Ahli Dicecar Hakim Soal Keabsahan CCTV Sebagai Alat Bukti

Arga sumantri    •    Kamis, 22 Sep 2016 18:33 WIB
kematian mirna
Ahli Dicecar Hakim Soal Keabsahan CCTV Sebagai Alat Bukti
Saksi ahli hukum pidana Universitas Brawijaya Masruchin Ruba'i memberi kesaksian saat persidangan ke-24 kasus kematian Wayan Mirna Salihin di PN Jakpus -- ANT/Rosa Panggabean

Metrotvnews.com, Jakarta: Rekaman kamera pengintai (CCTV) di Kafe Olivier jadi perdebatan dalam sidang ke-24 kasus kematian Wayan Mirna Salihin. Terjadi pro-kontra, bisa atau tidak rekaman CCTV jadi sebuah barang bukti.

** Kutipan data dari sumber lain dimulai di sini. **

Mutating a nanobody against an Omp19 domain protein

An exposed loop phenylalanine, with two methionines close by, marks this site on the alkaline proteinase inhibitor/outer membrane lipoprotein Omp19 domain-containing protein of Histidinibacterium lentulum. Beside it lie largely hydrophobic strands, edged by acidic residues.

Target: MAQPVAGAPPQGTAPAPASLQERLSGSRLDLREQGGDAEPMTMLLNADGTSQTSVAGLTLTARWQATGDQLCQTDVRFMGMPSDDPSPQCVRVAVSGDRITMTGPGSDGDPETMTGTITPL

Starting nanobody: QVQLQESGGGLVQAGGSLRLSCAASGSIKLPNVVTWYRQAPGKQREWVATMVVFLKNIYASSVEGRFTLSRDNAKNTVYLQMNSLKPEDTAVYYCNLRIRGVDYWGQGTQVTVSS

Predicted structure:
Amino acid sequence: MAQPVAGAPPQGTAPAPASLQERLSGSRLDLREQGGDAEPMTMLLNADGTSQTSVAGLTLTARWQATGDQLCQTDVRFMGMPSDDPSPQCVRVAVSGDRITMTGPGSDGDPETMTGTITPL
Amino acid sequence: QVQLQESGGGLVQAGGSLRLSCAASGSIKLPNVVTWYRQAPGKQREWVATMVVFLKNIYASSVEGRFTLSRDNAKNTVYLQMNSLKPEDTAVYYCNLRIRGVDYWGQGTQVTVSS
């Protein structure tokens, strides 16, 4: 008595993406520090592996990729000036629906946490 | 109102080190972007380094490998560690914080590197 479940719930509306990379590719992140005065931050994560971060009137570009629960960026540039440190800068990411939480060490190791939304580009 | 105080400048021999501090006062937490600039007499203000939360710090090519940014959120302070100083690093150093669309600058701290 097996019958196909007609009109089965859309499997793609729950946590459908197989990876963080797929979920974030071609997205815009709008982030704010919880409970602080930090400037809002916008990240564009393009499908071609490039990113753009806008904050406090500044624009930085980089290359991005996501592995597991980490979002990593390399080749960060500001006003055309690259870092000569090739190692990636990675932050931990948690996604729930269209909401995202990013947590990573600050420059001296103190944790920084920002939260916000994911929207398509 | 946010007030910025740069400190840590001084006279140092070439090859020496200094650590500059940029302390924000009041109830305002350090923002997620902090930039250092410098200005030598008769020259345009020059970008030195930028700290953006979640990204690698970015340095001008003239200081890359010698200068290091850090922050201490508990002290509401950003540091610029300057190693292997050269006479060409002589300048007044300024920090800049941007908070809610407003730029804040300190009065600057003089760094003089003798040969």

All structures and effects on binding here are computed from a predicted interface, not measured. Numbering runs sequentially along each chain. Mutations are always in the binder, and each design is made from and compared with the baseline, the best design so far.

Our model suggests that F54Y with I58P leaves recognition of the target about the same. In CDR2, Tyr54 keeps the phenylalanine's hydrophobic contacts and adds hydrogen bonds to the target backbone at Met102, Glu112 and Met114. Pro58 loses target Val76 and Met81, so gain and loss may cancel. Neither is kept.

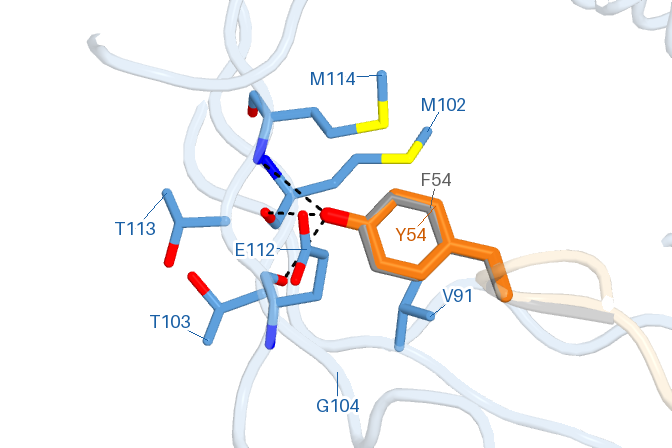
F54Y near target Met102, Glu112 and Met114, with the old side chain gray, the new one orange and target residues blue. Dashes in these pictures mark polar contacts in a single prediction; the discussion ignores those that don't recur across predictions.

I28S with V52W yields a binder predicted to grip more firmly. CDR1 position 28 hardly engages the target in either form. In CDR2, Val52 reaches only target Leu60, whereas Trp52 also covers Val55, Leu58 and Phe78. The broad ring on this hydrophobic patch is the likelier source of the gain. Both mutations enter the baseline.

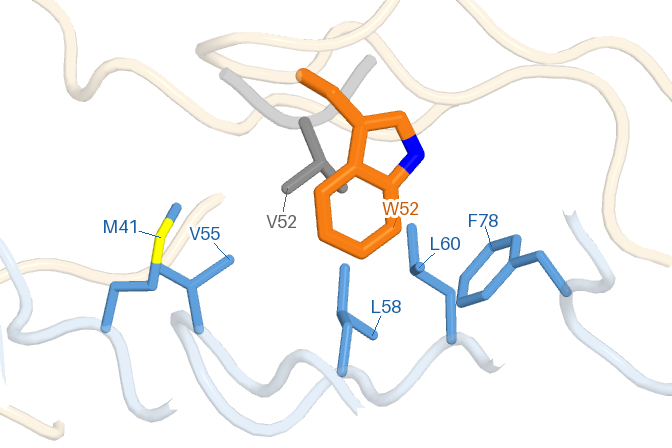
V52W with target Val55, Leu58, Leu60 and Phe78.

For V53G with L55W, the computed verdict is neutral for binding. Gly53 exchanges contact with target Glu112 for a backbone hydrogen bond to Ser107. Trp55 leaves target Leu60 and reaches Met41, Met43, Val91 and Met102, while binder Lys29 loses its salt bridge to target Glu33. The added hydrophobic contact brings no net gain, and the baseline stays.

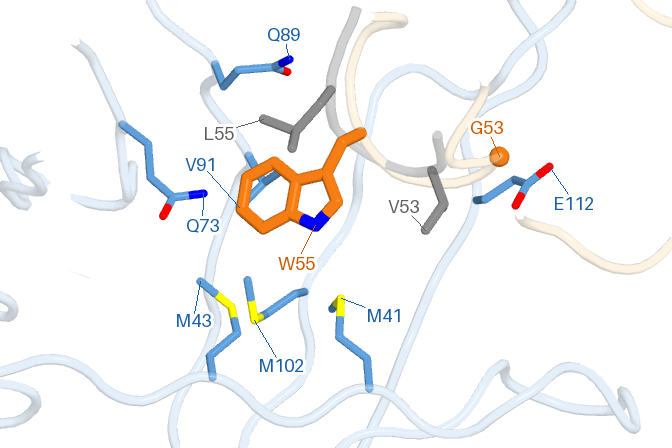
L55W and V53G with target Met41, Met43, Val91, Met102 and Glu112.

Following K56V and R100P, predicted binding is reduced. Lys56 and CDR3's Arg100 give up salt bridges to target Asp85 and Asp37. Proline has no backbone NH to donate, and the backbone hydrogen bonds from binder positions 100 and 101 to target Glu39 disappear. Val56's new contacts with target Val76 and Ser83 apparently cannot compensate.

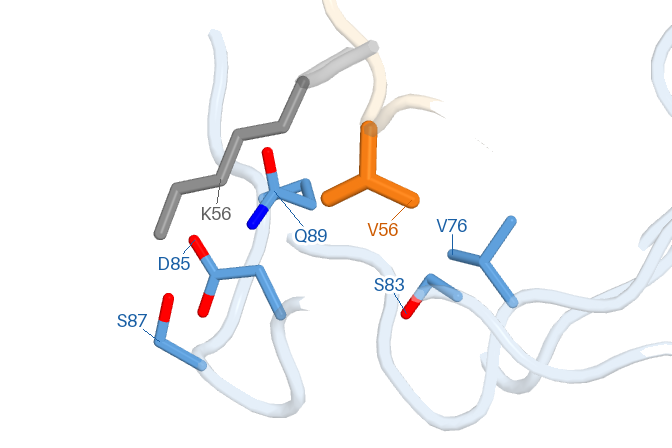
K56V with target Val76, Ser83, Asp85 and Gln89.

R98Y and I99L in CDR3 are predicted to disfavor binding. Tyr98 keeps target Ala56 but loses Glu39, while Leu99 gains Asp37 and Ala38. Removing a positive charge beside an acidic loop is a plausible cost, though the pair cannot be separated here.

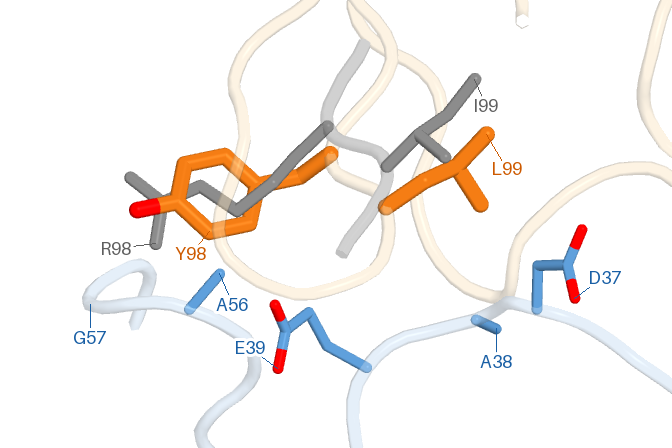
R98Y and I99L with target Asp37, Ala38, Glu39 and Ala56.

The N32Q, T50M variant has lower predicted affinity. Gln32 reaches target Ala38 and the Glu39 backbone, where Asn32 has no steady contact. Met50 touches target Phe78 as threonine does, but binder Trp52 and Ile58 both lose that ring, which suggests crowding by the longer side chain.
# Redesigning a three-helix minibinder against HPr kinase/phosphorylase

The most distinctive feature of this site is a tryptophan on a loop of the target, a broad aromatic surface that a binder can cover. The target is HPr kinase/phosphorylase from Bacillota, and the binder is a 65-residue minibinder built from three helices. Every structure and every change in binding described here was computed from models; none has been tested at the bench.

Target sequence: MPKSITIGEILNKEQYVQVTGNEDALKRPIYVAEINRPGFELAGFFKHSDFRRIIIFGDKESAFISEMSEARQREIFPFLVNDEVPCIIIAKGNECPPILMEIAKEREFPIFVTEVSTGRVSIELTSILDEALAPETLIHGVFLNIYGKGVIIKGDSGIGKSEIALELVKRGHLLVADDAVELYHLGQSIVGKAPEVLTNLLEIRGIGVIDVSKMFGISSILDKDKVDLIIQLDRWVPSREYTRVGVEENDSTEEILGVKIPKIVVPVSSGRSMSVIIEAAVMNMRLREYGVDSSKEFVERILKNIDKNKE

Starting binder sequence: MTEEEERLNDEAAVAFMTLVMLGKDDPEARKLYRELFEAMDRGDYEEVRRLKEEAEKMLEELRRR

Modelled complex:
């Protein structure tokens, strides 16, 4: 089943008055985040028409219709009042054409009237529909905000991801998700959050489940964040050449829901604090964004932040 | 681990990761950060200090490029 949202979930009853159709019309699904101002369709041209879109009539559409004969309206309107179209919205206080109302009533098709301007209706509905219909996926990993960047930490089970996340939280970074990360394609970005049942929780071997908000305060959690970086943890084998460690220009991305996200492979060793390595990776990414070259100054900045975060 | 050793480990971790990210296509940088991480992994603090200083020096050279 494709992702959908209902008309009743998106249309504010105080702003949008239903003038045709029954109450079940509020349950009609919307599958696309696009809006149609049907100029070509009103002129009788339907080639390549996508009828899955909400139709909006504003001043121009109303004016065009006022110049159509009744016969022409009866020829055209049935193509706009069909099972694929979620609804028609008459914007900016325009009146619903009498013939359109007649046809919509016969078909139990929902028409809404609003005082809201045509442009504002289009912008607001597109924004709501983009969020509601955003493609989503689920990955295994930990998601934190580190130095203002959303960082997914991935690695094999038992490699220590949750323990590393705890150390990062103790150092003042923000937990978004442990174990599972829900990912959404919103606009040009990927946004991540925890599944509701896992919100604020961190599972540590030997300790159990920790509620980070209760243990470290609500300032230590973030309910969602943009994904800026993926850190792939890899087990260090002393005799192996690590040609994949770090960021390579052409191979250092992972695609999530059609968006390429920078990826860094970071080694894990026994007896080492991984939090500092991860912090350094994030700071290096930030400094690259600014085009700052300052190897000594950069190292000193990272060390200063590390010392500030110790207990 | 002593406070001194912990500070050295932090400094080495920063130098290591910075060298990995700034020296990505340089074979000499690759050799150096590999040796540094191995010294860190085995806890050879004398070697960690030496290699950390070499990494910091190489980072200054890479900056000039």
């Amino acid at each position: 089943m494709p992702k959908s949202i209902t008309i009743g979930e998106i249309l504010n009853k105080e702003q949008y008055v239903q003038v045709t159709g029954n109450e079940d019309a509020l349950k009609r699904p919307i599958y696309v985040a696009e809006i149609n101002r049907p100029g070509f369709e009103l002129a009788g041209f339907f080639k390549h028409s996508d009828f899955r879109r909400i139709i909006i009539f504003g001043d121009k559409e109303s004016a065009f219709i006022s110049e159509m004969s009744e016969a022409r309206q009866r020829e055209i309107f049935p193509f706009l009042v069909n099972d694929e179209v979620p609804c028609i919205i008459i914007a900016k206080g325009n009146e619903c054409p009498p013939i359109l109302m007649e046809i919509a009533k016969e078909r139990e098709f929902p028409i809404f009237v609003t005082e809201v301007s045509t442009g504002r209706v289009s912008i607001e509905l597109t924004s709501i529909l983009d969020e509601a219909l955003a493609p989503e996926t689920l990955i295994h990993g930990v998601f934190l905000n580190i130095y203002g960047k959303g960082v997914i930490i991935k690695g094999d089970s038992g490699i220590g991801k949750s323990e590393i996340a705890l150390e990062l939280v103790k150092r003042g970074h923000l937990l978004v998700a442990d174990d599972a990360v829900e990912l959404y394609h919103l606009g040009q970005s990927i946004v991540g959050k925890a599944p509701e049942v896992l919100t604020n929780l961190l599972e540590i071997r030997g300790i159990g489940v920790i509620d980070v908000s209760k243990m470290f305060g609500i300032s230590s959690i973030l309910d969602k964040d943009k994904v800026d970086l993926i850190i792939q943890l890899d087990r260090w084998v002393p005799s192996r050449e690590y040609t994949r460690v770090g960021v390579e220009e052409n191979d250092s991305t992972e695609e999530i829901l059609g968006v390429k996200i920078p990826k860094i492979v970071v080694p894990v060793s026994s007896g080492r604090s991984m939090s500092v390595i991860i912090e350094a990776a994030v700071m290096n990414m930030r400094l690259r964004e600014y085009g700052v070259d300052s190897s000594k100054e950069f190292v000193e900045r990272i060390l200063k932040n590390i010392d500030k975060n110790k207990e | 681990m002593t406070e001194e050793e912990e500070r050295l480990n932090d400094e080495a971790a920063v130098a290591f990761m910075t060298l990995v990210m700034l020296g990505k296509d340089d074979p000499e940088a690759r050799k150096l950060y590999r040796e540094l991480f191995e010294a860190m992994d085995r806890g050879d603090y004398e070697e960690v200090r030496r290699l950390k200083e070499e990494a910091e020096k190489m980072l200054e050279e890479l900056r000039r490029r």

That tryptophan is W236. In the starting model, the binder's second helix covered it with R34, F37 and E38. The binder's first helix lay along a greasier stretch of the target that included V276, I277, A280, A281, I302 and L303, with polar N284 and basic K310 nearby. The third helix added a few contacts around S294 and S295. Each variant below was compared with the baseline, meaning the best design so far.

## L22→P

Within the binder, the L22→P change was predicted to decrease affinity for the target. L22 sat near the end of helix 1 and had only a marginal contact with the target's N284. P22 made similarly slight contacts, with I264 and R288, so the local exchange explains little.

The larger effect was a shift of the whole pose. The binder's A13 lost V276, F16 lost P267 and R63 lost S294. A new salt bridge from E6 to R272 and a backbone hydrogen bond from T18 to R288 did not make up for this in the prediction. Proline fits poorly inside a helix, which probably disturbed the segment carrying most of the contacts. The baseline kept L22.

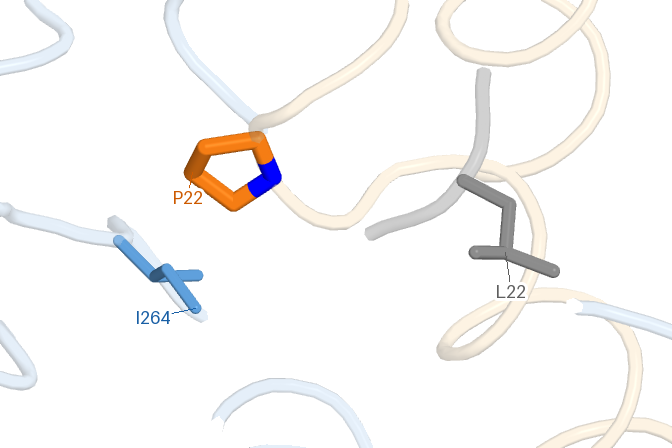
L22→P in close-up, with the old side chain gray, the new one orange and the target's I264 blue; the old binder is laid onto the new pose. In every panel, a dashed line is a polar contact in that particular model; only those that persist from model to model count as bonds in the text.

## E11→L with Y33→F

Pada Pasal 184 KUHAP, merinci terkait alat bukti yang sah digunakan untuk pembuktian tindak pidana. Ayat satu dalam pasal tersebut menguraikan lima alat bukti yang dinyatakan sah sebagai bahan pembuktian sebuah tindak pidana, yaitu keterangan saksi, keterangan ahli, surat, petunjuk, dan keterangan terdakwa.

Hakim Ketua Kisworo pun menanyai Masruchin Ruba’i. Ia adalah saksi ahli hukum pidana dari Universitas Brawijaya yang dihadirkan tim pengacara terdakwa Jessica Kumala Wongso.

"Apakah CCTV itu bisa jadi barang bukti alat elektronik sesuai 184 KUHAP?" tanya Kisworo di ruang sidang Pengadilan Negeri (PN) Jakarta Pusat, Kamis (22/9/2016).

Ruba'i ragu-ragu menjawab. Dia mengaku tidak bisa memastikan CCTV masuk kategori alat bukti atau barang bukti. Pasalnya, keterangan terkait alat bukti elektronik baru dikenal sebagai bahan pembuktian pada Undang-undang Tindak Pidana Korupsi (Tipikor).

"Bisa barang bukti kalau berkaitan. Tapi kalau sesuai Pasal 184 KUHAP, bukan alat bukti,” jawab Ruba'i.

(Baca: Pengacara Jessica Semakin Meragukan Rekaman CCTV)

Hakim Anggota Binsar Gultom juga tertarik menggali soal posisi CCTV dalam lampiran alat bukti. Binsar kemudian minta penegasan, apakah CCTV benar atau bisa masuk menjadi salah satu, dari lima, ketentuan alat bukti yang sah sesuai KUHAP.

"Harusnya dimasukan ke perluasan, kalau dia salah satu dari lima alat bukti petunjuk. Bukan petunjuknya,” ujar Ruba’i.

(Baca: Asal-usul Sianida Harus Dibuktikan dalam Kasus Mirna)

Pada kasus ini, Mirna diduga tewas karena racun sianida. Dia meregang nyawa tak lama setelah menyeruput kopi es ala Vietnam di Kafe Olivier, pada 6 Januari 2016. Kopi untuk Mirna dipesankan oleh Jessica, teman kuliahnya di Billyblue College, Australia.

Jessica kemudian ditetapkan sebagai terdakwa. Dia terancam dijerat Pasal 340 KUHP tentang Pembunuhan Berencana dengan ancaman hukuman mati.